Starting at the line that contains "Should p.Leu27Val be", write out each line through the end of the data below, exactly as it stands. Skip any pictures.

Collection entries
----

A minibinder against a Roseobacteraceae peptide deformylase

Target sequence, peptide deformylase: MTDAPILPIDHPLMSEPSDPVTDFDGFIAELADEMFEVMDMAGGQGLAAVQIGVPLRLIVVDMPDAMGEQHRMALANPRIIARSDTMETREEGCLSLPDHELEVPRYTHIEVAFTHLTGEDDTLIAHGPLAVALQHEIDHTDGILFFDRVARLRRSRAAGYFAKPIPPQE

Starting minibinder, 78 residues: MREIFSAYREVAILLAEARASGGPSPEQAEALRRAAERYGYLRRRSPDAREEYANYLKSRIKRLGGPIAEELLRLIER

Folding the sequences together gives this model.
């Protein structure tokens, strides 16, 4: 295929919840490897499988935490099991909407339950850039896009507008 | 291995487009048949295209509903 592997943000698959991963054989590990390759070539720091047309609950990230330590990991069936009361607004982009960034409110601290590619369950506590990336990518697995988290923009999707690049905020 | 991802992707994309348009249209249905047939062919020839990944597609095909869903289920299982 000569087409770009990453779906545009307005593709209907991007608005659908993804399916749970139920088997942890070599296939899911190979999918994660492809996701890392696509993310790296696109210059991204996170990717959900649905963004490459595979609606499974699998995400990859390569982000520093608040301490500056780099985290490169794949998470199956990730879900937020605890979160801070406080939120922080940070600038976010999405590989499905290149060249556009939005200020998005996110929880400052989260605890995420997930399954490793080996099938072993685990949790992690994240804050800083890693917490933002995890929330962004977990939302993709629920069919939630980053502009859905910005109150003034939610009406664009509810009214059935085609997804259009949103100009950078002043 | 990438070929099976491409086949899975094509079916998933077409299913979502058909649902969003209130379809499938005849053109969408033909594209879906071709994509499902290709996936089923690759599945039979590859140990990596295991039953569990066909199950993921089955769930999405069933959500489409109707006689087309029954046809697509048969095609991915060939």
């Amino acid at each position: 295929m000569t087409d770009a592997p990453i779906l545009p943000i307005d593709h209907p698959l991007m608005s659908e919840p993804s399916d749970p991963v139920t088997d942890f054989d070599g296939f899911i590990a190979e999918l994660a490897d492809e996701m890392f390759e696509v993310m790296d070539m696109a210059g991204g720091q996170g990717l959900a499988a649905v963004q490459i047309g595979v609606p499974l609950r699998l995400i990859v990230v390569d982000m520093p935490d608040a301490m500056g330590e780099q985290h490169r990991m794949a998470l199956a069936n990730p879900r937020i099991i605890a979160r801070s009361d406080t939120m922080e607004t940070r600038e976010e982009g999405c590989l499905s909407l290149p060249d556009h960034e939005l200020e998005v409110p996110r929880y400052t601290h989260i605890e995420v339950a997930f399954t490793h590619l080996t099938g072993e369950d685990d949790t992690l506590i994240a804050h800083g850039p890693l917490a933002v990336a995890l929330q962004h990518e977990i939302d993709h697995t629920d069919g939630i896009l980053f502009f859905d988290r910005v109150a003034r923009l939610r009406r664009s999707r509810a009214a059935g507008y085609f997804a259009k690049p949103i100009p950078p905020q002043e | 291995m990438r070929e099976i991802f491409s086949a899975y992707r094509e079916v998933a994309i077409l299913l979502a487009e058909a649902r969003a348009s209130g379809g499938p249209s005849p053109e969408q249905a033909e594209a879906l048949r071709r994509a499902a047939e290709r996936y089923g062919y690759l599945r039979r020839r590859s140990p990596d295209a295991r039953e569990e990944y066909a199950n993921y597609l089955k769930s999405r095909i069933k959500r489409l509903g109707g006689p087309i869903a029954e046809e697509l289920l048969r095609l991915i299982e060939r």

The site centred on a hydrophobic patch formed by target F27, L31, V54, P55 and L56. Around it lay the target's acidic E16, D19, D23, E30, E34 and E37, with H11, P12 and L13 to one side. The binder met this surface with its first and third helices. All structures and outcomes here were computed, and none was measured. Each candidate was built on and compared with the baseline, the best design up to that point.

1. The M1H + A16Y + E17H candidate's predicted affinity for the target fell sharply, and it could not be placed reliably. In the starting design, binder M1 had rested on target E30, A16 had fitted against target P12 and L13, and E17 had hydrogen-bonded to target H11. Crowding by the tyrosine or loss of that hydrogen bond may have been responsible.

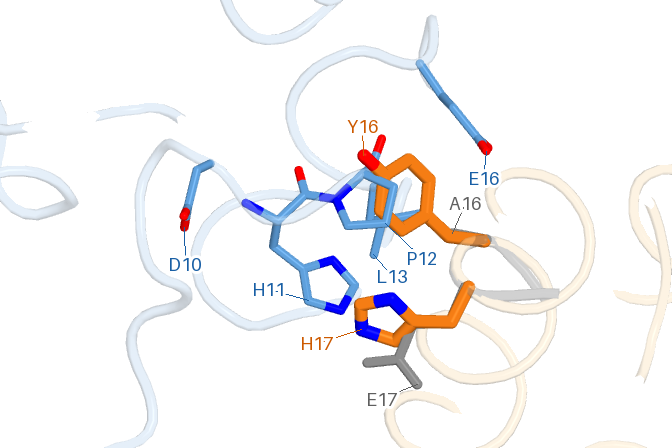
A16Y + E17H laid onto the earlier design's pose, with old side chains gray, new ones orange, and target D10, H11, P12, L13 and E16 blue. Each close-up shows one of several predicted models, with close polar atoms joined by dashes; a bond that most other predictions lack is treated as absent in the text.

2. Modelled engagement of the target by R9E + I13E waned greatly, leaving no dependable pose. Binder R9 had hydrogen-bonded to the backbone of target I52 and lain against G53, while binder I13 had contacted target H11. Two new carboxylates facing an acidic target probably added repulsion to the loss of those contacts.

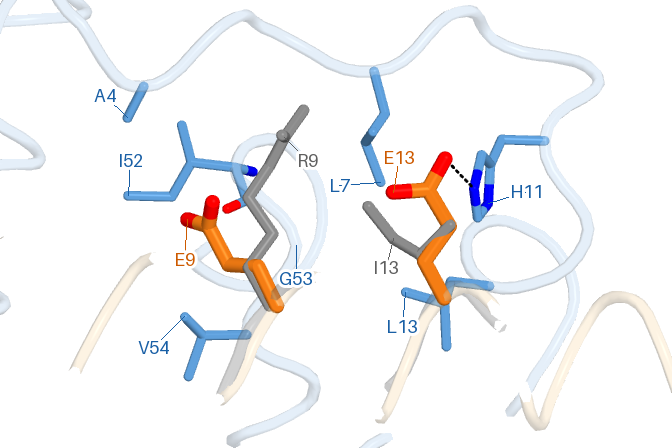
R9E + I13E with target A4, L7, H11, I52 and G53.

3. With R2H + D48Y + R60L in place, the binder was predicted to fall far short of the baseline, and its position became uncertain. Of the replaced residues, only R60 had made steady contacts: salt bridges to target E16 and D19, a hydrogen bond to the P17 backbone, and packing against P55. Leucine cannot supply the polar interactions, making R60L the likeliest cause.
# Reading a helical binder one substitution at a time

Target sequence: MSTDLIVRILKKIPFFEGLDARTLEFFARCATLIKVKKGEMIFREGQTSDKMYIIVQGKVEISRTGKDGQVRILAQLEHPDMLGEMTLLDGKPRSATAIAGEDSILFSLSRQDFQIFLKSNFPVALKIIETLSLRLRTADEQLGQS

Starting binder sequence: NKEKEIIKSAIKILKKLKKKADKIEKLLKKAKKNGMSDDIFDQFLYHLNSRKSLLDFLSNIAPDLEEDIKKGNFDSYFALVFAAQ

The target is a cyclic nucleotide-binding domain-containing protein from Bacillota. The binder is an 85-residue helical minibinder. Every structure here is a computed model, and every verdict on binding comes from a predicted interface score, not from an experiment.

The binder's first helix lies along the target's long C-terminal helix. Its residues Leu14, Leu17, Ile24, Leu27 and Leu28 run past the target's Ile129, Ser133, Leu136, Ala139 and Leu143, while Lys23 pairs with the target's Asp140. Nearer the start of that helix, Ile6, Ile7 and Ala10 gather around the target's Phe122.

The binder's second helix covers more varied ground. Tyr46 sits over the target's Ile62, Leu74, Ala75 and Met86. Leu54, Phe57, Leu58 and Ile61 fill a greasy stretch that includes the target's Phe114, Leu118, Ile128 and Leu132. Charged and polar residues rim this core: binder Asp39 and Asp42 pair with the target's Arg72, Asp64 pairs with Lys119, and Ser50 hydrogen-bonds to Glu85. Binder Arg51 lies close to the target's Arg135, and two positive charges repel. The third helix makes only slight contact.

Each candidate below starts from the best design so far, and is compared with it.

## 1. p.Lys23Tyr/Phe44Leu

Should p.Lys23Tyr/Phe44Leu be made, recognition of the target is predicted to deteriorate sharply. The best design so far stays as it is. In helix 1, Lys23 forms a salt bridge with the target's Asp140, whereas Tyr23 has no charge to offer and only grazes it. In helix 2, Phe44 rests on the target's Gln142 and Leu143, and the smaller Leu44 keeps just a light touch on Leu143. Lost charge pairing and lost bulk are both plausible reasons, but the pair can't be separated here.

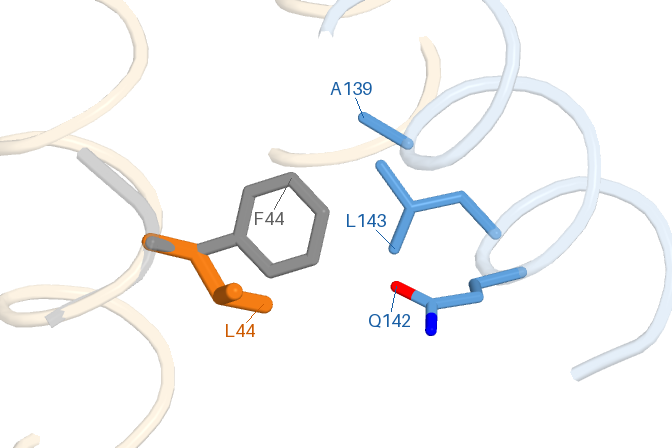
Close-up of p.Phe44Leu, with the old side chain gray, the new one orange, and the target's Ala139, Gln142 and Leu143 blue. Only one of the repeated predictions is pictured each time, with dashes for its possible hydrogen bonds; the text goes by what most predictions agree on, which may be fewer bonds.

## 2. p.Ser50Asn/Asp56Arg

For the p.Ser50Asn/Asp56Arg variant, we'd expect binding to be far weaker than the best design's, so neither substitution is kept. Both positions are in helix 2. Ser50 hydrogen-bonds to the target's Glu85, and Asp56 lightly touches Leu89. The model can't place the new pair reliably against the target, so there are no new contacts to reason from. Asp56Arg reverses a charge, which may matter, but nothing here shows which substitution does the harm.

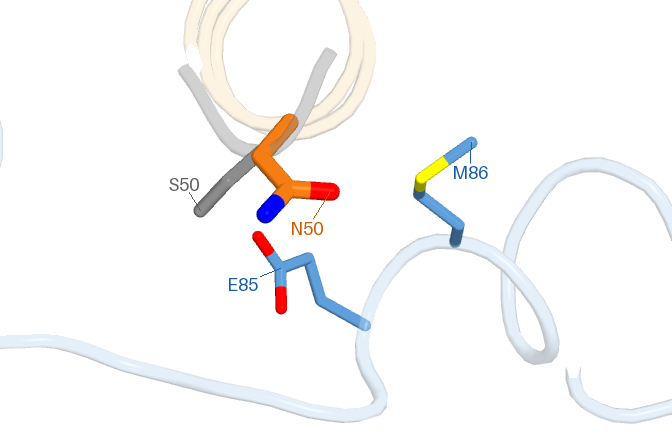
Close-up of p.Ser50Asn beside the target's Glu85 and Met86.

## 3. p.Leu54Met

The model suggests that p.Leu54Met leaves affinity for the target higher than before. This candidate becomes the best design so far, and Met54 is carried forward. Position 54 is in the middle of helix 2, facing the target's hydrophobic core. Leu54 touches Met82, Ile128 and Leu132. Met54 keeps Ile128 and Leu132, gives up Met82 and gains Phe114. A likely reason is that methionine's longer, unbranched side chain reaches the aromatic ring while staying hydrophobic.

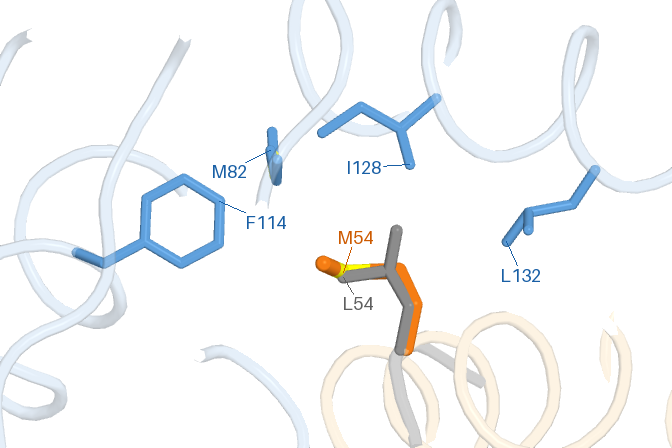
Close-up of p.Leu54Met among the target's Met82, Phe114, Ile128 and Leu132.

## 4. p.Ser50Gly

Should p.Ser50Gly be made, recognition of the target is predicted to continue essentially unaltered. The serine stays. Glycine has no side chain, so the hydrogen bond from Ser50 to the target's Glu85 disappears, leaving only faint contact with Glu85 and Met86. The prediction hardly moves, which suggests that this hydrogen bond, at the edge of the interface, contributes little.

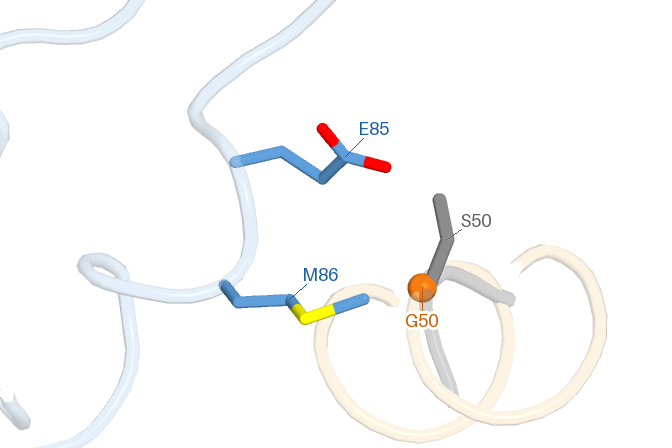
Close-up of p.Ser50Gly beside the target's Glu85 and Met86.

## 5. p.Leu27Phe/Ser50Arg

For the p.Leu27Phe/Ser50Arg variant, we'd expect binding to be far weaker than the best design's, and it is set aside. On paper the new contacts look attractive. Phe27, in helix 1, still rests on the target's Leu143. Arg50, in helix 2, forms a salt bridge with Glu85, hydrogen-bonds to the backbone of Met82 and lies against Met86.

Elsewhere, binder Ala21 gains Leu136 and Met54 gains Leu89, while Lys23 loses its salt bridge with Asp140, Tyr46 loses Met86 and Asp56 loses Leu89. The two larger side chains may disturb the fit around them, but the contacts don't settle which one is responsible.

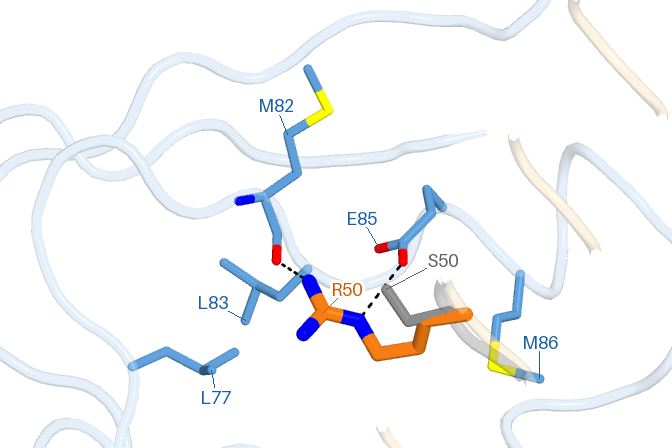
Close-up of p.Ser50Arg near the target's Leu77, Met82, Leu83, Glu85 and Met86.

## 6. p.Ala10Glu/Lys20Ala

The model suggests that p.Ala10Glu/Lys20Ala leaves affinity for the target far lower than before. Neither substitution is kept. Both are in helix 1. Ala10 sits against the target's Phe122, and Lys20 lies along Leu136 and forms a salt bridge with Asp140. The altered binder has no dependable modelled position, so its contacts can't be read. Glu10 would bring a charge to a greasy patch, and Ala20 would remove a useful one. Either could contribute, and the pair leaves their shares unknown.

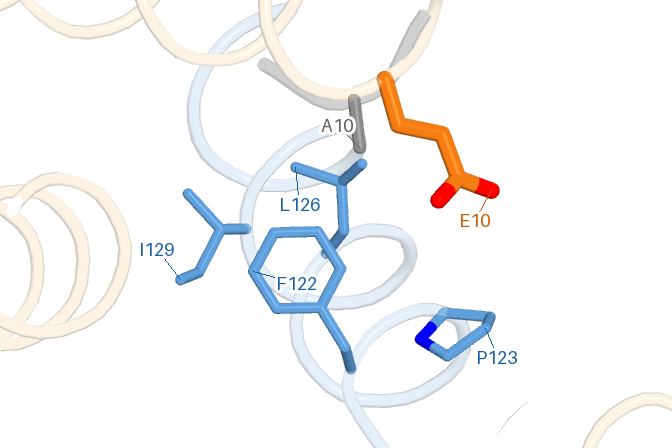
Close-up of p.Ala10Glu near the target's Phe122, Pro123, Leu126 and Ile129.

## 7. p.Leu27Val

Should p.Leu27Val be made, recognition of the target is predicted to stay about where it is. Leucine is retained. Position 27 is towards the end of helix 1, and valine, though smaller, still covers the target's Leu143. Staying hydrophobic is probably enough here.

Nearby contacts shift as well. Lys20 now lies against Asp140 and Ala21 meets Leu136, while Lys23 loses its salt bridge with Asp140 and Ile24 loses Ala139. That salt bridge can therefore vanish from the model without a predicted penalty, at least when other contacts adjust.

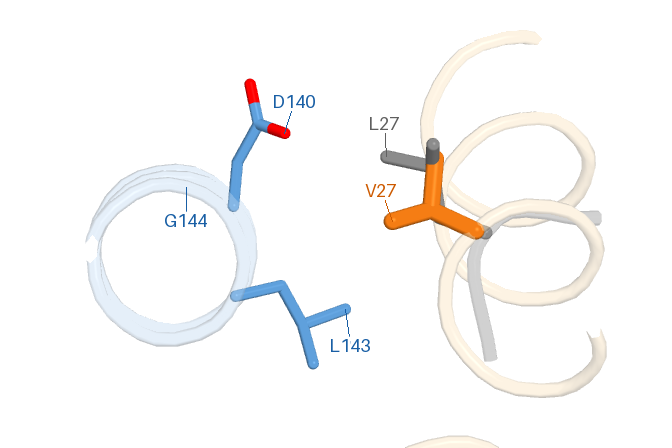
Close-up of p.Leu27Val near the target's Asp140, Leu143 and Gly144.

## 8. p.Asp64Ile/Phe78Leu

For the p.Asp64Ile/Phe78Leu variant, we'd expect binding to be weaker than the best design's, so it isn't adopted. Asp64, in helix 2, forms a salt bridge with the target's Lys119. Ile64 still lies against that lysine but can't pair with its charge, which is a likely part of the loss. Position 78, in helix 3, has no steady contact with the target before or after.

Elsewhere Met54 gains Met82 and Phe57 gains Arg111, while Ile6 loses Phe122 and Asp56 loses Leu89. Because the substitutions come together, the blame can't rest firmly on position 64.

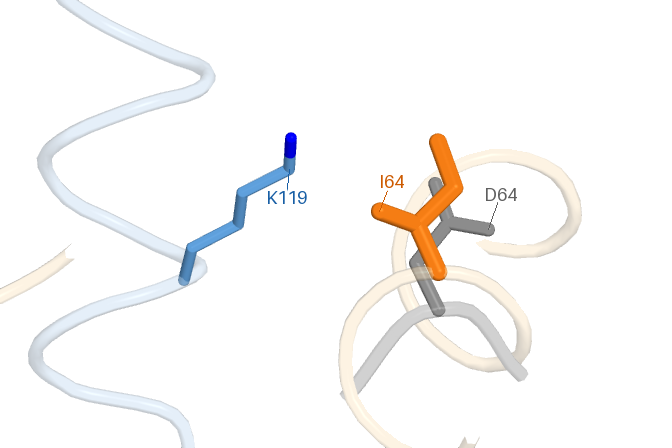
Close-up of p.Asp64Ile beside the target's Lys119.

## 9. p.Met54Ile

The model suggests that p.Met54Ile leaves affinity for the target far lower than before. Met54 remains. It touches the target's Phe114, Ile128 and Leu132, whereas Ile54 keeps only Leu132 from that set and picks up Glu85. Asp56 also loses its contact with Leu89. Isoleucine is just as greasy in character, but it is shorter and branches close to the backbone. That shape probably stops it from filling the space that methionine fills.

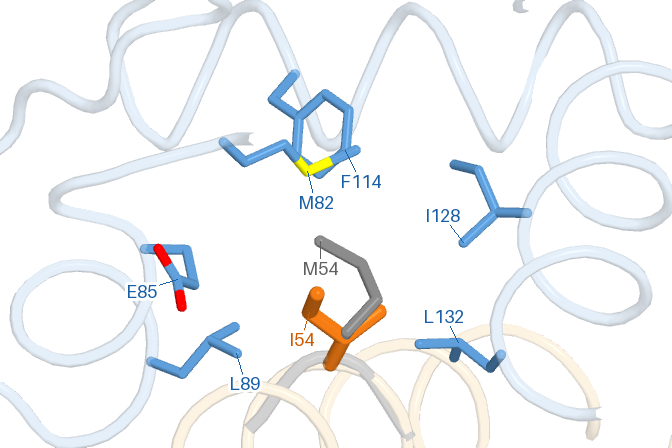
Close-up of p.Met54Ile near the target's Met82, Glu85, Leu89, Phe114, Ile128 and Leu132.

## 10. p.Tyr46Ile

----

Finished exercise -
Should p.Leu27Val be made, recognition of the target is predicted to stay about where it is. Leucine is retained. Position 27 is towards the end of helix 1, and valine, though smaller, still covers the target's Leu143. Staying hydrophobic is probably enough here.

Nearby contacts shift as well. Lys20 now lies against Asp140 and Ala21 meets Leu136, while Lys23 loses its salt bridge with Asp140 and Ile24 loses Ala139. That salt bridge can therefore vanish from the model without a predicted penalty, at least when other contacts adjust.

Close-up of p.Leu27Val near the target's Asp140, Leu143 and Gly144.

## 8. p.Asp64Ile/Phe78Leu

For the p.Asp64Ile/Phe78Leu variant, we'd expect binding to be weaker than the best design's, so it isn't adopted. Asp64, in helix 2, forms a salt bridge with the target's Lys119. Ile64 still lies against that lysine but can't pair with its charge, which is a likely part of the loss. Position 78, in helix 3, has no steady contact with the target before or after.

Elsewhere Met54 gains Met82 and Phe57 gains Arg111, while Ile6 loses Phe122 and Asp56 loses Leu89. Because the substitutions come together, the blame can't rest firmly on position 64.

Close-up of p.Asp64Ile beside the target's Lys119.

## 9. p.Met54Ile

The model suggests that p.Met54Ile leaves affinity for the target far lower than before. Met54 remains. It touches the target's Phe114, Ile128 and Leu132, whereas Ile54 keeps only Leu132 from that set and picks up Glu85. Asp56 also loses its contact with Leu89. Isoleucine is just as greasy in character, but it is shorter and branches close to the backbone. That shape probably stops it from filling the space that methionine fills.

Close-up of p.Met54Ile near the target's Met82, Glu85, Leu89, Phe114, Ile128 and Leu132.

## 10. p.Tyr46Ile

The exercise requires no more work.